# [Data]

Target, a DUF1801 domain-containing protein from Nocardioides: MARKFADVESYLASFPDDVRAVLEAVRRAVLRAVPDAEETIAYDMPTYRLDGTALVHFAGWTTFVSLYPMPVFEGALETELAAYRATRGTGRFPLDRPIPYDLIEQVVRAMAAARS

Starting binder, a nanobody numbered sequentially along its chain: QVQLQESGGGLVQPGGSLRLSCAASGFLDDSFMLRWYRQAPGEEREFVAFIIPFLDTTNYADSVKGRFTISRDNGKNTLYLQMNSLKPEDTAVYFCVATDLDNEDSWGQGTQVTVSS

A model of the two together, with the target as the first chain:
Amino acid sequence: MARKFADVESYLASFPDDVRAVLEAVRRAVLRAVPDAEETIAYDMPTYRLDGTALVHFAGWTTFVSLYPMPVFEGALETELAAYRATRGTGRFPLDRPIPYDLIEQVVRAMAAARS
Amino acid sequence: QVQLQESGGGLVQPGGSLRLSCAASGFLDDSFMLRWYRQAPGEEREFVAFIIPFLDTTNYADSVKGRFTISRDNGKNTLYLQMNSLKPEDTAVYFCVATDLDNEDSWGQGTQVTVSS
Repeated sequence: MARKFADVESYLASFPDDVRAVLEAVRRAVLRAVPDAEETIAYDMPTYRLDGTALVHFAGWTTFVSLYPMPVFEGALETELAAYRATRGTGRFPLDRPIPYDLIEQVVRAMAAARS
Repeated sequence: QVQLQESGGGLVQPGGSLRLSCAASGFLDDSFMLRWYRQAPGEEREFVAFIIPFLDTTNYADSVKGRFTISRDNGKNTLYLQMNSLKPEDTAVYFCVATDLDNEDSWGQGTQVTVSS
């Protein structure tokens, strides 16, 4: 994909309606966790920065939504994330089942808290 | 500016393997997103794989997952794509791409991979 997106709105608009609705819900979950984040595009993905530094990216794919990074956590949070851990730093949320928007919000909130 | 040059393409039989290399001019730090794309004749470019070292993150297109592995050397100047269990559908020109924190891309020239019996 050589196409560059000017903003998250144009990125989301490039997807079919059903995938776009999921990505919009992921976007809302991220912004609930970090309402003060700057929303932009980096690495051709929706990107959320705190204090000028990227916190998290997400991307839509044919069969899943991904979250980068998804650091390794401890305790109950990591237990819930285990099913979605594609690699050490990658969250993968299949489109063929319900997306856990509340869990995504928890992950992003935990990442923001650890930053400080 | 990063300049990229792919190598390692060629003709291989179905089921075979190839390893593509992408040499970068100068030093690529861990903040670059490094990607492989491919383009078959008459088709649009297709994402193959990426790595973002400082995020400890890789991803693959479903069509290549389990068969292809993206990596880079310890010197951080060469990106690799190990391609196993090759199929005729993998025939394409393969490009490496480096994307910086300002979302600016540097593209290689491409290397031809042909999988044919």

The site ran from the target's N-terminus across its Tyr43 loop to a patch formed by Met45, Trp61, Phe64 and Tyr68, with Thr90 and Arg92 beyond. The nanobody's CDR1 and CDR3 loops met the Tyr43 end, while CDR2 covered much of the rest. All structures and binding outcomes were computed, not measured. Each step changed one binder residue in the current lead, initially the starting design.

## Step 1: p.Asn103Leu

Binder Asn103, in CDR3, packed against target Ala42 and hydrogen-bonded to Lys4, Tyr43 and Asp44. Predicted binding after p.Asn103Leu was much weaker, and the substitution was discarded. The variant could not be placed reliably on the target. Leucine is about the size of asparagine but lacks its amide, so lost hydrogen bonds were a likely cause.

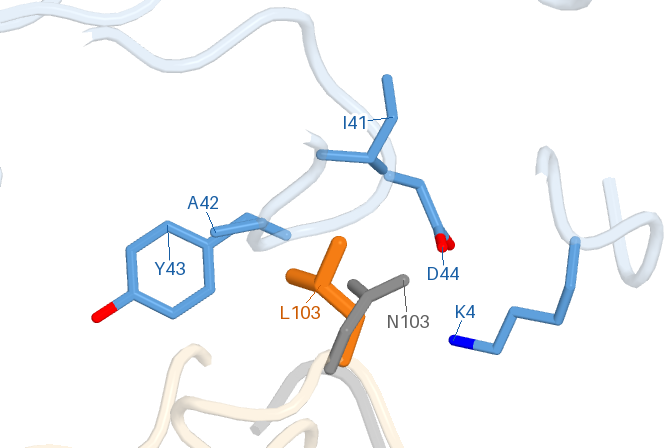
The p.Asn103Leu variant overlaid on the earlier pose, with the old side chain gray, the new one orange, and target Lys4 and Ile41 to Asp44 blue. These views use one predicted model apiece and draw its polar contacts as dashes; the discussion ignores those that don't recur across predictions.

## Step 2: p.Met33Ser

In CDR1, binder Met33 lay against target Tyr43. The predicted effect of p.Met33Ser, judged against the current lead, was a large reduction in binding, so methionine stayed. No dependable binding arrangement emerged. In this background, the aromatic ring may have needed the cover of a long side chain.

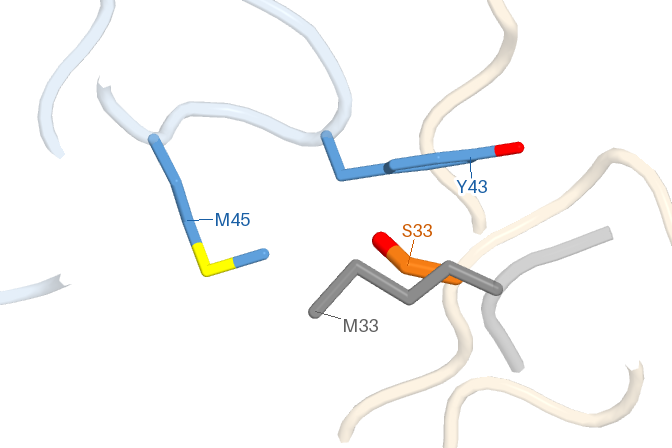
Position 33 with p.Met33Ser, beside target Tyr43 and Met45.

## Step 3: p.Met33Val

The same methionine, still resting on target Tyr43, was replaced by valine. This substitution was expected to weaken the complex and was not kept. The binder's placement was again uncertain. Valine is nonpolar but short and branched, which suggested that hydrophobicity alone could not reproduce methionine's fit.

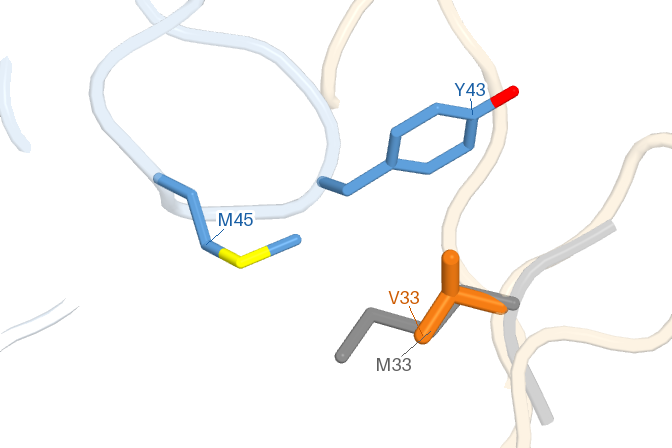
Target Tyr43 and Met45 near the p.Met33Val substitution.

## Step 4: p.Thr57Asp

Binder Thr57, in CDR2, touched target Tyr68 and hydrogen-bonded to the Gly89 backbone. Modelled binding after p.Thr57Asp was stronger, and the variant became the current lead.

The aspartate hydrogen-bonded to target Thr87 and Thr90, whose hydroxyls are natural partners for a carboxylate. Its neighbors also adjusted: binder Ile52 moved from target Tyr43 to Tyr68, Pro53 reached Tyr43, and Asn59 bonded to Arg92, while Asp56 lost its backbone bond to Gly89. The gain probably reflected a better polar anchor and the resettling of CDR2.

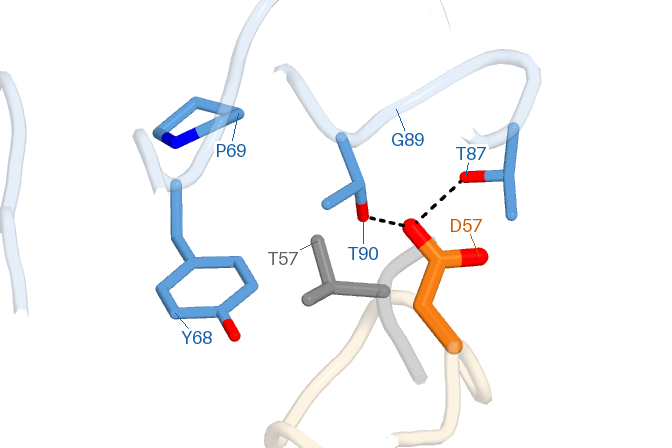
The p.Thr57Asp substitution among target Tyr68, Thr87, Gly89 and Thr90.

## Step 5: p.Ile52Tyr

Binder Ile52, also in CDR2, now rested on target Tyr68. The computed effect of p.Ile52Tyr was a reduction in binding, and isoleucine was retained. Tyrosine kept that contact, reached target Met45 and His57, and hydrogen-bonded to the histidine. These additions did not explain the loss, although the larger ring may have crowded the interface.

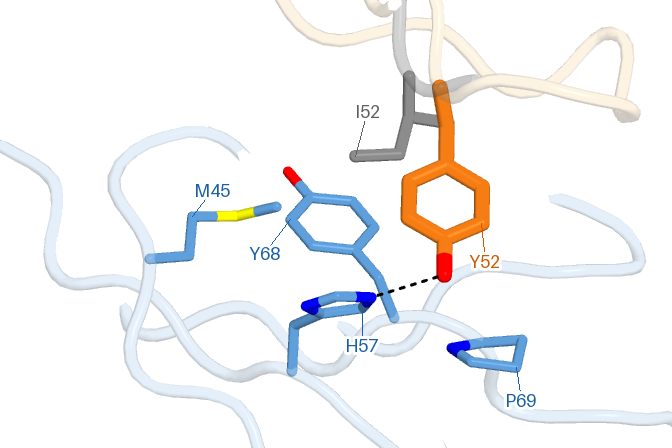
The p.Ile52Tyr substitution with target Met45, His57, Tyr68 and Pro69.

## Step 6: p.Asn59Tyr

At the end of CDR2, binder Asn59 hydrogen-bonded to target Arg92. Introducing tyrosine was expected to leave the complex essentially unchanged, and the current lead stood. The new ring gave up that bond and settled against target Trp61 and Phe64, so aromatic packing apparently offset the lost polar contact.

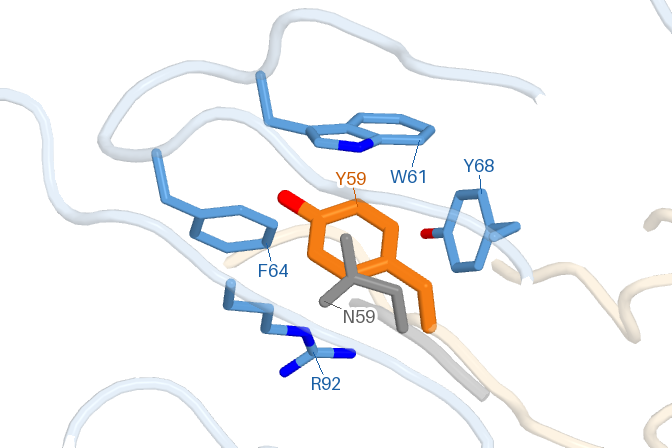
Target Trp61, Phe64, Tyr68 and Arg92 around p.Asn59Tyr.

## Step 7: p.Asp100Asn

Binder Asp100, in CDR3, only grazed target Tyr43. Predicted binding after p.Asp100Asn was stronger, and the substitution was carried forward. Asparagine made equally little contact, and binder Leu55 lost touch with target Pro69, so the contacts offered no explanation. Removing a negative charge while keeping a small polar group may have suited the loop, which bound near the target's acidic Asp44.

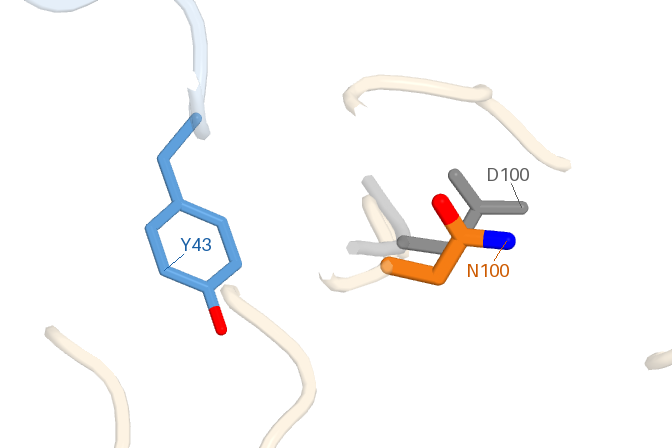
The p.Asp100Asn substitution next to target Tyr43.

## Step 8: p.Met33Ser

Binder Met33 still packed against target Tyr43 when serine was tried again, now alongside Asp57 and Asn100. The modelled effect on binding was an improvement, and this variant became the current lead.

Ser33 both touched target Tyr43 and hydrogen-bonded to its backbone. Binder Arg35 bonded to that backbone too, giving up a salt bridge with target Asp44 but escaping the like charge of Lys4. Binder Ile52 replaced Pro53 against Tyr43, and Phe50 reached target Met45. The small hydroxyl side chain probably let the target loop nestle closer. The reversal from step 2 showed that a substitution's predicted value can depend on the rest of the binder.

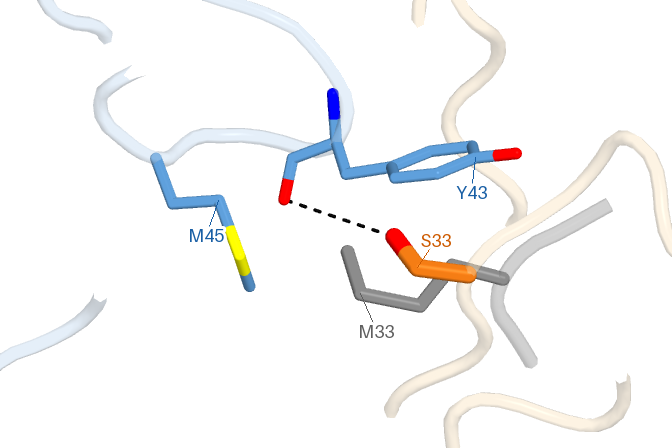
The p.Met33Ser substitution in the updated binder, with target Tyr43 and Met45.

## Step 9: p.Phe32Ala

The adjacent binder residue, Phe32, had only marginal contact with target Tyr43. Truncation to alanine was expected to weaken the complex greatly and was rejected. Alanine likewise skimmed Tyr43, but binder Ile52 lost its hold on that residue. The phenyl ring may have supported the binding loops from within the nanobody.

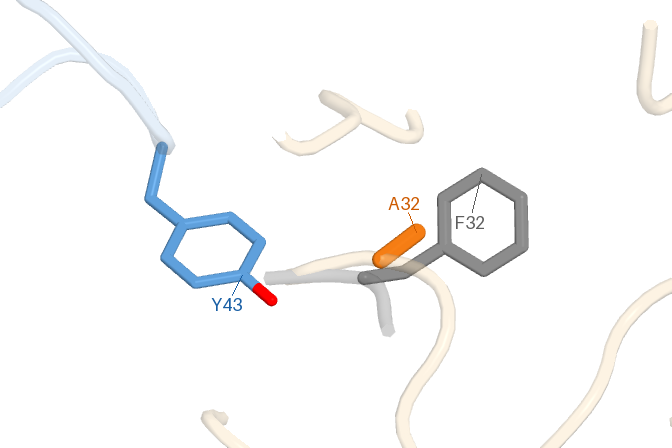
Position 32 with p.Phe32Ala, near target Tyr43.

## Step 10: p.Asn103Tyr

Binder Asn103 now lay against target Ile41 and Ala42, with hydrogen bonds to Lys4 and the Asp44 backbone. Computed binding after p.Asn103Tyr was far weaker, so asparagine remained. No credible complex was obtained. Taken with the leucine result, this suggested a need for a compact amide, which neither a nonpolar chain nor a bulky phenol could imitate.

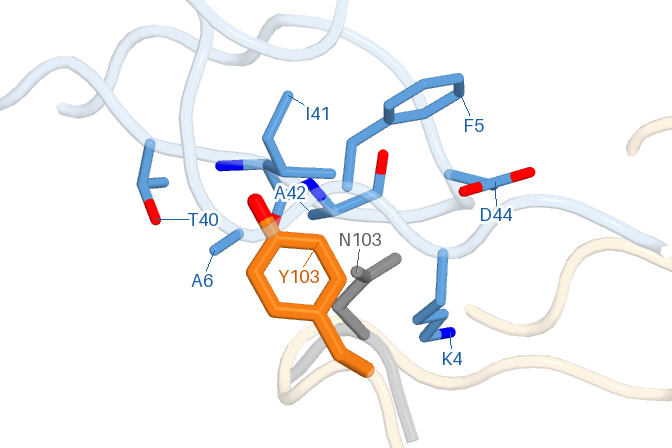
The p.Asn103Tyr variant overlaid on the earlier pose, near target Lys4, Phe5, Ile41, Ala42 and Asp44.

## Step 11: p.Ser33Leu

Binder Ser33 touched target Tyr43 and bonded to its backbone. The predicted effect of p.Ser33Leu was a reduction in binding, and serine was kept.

# [Your goal]
Your answer must be the lines above from the one holding "## Step 6: p.Asn59Tyr" up to and including the one holding "## Step 9: p.Phe32Ala", exact and with no pictures.

# [Answer to the problem]
## Step 6: p.Asn59Tyr

At the end of CDR2, binder Asn59 hydrogen-bonded to target Arg92. Introducing tyrosine was expected to leave the complex essentially unchanged, and the current lead stood. The new ring gave up that bond and settled against target Trp61 and Phe64, so aromatic packing apparently offset the lost polar contact.

Target Trp61, Phe64, Tyr68 and Arg92 around p.Asn59Tyr.

## Step 7: p.Asp100Asn

Binder Asp100, in CDR3, only grazed target Tyr43. Predicted binding after p.Asp100Asn was stronger, and the substitution was carried forward. Asparagine made equally little contact, and binder Leu55 lost touch with target Pro69, so the contacts offered no explanation. Removing a negative charge while keeping a small polar group may have suited the loop, which bound near the target's acidic Asp44.

The p.Asp100Asn substitution next to target Tyr43.

## Step 8: p.Met33Ser

Binder Met33 still packed against target Tyr43 when serine was tried again, now alongside Asp57 and Asn100. The modelled effect on binding was an improvement, and this variant became the current lead.

Ser33 both touched target Tyr43 and hydrogen-bonded to its backbone. Binder Arg35 bonded to that backbone too, giving up a salt bridge with target Asp44 but escaping the like charge of Lys4. Binder Ile52 replaced Pro53 against Tyr43, and Phe50 reached target Met45. The small hydroxyl side chain probably let the target loop nestle closer. The reversal from step 2 showed that a substitution's predicted value can depend on the rest of the binder.

The p.Met33Ser substitution in the updated binder, with target Tyr43 and Met45.

## Step 9: p.Phe32Ala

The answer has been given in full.